Se temos em conta as análises de Jean-Pierre Vernant e de Adorno e Horkheimer, em As Origens do Pensamento Grego e na Dialéctica do Esclarecimento, a premissa de base é que os mitos, as Teogonias e Cosmogonias serviam como meio de dominação e de estabelecimento de certa hierarquia de poder. É neste contexto que se deve contextualizar a crítica de Platão à poesia, que, como bem ressalta Jaeger, aos nossos olhos, parece tirânica. A meu ver, o problema da proposta platónica está em não contemplar a poesia como outra forma de acesso à verdade, seja isto o que for. Mas também poderíamos afirmar que, naquele contexto e dentro da narrativa platónica, talvez não havia outra hipótese. Mas, em qualquer caso, devemos ter presente que a crítica que faz Platão à poesia não é à poesia tal e como a entendemos hoje em dia.
“Las teogonías y las cosmogonías griegas comprenden, como las cosmogonías que les han sucedido, relatos de génesis que explican la aparición progresiva de un mundo ordenado. Pero son, también y ante todo, otra cosa: mitos de soberanía. Exaltan el poder de un dios que reina sobre todo el universo; hablan de su nacimiento, sus luchas, su triunfo. En todos los dominios -natural, social y ritual-, el orden es el producto de esa victoria del dios soberano. Si el mundo ya no está librado a la inestabilidad ya la confusión, es porque al término de los combates que el dios ha tenido que sostener contra rivales y monstruos, su supremacía aparece definitivamente asegurada, sin que nada pueda en adelante ponerla en cuestión”, Los orígenes del pensamiento griego, (p. 121).

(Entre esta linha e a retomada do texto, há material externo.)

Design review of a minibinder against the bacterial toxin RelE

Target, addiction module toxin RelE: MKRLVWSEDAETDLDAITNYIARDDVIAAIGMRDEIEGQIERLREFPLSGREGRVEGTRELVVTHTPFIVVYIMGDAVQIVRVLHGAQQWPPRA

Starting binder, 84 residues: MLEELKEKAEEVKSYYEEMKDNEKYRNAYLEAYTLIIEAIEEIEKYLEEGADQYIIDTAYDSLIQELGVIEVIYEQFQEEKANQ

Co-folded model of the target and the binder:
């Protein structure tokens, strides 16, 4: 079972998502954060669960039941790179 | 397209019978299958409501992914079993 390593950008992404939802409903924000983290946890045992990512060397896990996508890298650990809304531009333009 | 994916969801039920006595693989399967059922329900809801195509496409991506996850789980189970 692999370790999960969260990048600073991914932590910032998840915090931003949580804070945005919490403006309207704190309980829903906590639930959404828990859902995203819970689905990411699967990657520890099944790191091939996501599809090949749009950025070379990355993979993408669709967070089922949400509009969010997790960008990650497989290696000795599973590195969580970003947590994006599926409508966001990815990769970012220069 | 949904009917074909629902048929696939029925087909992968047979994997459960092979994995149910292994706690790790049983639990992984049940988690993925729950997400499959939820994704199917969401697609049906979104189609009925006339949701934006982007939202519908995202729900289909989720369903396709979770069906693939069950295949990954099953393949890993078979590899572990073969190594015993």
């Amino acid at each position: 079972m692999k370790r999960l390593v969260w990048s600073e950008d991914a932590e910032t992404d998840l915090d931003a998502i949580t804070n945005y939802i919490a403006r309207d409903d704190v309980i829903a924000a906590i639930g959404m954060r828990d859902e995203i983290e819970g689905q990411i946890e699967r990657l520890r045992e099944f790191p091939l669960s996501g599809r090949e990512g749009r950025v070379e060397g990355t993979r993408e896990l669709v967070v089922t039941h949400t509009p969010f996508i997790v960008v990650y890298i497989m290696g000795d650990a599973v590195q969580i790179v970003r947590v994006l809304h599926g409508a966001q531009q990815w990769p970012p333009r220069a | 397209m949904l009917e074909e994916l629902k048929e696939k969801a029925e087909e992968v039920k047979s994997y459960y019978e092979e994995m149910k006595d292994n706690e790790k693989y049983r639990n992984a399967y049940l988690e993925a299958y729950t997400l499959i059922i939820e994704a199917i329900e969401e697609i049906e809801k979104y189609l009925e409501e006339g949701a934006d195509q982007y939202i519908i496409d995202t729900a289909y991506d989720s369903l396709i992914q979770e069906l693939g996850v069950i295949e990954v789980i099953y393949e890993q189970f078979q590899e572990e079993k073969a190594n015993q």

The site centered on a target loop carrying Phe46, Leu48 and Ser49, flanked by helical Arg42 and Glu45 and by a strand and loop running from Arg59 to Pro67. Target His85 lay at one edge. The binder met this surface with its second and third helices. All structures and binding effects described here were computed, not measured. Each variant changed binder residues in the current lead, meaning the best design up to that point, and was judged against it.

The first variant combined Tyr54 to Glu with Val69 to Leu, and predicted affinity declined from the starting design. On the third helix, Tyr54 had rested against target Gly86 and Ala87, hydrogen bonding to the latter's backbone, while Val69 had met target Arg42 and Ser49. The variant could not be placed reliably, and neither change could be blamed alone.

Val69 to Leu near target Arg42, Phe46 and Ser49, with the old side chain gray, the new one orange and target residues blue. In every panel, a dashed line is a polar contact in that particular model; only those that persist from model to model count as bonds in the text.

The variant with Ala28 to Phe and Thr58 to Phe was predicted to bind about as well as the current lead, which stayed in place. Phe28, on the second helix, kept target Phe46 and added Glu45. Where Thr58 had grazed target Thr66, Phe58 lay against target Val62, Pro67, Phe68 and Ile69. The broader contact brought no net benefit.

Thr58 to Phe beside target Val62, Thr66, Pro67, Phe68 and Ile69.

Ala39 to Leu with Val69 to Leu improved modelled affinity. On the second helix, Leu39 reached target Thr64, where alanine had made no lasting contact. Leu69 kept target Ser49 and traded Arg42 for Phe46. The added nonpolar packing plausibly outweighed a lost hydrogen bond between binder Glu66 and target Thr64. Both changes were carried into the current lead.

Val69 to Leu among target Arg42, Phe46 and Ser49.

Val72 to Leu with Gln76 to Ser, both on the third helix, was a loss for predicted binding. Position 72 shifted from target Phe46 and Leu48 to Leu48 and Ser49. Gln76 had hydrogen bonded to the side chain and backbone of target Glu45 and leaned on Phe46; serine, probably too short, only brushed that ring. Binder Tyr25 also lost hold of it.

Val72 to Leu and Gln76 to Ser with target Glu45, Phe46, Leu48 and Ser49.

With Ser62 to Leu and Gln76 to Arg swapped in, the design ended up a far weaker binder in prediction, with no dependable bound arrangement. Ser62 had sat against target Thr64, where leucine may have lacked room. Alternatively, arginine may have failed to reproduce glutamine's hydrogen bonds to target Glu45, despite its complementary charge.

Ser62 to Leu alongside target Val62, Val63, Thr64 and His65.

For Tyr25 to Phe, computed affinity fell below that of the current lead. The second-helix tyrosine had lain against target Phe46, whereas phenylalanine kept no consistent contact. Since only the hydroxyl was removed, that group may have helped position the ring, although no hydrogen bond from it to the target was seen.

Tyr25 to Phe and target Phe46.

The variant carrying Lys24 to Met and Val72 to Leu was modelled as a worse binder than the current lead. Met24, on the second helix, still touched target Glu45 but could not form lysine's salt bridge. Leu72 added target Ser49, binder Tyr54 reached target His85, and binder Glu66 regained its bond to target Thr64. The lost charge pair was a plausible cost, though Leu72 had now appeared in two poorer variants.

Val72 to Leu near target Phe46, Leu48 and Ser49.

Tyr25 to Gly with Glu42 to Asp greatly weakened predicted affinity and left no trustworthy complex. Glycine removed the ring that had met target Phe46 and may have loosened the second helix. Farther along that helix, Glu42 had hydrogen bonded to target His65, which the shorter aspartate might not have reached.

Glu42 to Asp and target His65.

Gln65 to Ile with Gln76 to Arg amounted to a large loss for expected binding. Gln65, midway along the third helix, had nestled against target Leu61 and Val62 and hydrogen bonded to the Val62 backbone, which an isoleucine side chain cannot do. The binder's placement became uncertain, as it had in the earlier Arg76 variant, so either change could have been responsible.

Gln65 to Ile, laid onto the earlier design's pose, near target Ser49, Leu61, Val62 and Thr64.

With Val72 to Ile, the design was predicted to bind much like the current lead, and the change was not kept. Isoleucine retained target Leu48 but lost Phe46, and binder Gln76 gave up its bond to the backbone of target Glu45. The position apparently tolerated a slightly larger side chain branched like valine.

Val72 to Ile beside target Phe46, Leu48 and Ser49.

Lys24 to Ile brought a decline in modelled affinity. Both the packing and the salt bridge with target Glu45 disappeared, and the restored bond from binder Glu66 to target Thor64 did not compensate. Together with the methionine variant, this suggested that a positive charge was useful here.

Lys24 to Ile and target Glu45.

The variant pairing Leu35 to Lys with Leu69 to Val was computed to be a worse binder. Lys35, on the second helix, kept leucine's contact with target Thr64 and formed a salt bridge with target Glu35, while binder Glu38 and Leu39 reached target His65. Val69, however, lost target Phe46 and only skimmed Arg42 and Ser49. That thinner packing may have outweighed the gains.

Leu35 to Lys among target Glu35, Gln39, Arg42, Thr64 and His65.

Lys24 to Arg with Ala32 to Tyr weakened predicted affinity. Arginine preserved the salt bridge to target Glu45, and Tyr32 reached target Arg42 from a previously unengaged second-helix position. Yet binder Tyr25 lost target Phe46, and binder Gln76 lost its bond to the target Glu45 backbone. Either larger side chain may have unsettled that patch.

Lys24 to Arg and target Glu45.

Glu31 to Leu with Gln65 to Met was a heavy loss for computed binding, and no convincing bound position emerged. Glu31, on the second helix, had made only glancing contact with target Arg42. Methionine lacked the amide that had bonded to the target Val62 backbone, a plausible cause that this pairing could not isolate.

A luta de Platão se dá no contexto da educação. O filósofo quer que seja a filosofia quem eduque Grécia para evitar os perigos da sofística. Segundo Jaeger: “Platão compara a poeisa a um velho amor, que não logramos vencer, mesmo quando chegamos a considerá-lo nocivo e com o qual por fim rompemos violentamente. Desejaríamos ser amáveis para ele e que, nesta prova, se mostrasse o melhor e o mais verdadeiro possível. Mas, se realmente não consegue justificar-se, acabamos por nos escudar com aquele sóbrio conhecimento a que chegamos e que usamos como fórmula encantatória para nos armarmos contra a velha magia. E assim dizemos para nós mesmos que a poesia deste tipo nunca deve ser tomada a sério, mas devemos estar prevenidos contra ela, pelo receio de que ela destrua o ‘Estado dentro de nós’. É única e exclusivamente pelo grau em que ela sabe aproximar a alma desta forma interior que se mede o valor educativo da poesia”, (Paideia, p. 988-989). Da mesma forma em que Derrida fala do pharmakon para se referir ao misto de veneno e remédio que supõe a escrita em Platão (veneno porque aniquila a presença do autor e remédio porque perpetua sua memória), a poesia funciona como um misto de remédio e veneno também: “Seja como for, apesar de toda a sua ambivalência, Platão não podia esquivar o seu próprio génio literário. Não podia eliminar dos seus diálogos a linguagem carregada de mitos, a natureza dramática da sua composição. Nenhuma outra filosofia é mais integralmente literatura. O próprio Platão foi um e outro dos dois artistas ‘rivais’”, (Steiner, A Poesia do Pensamento, p. 63).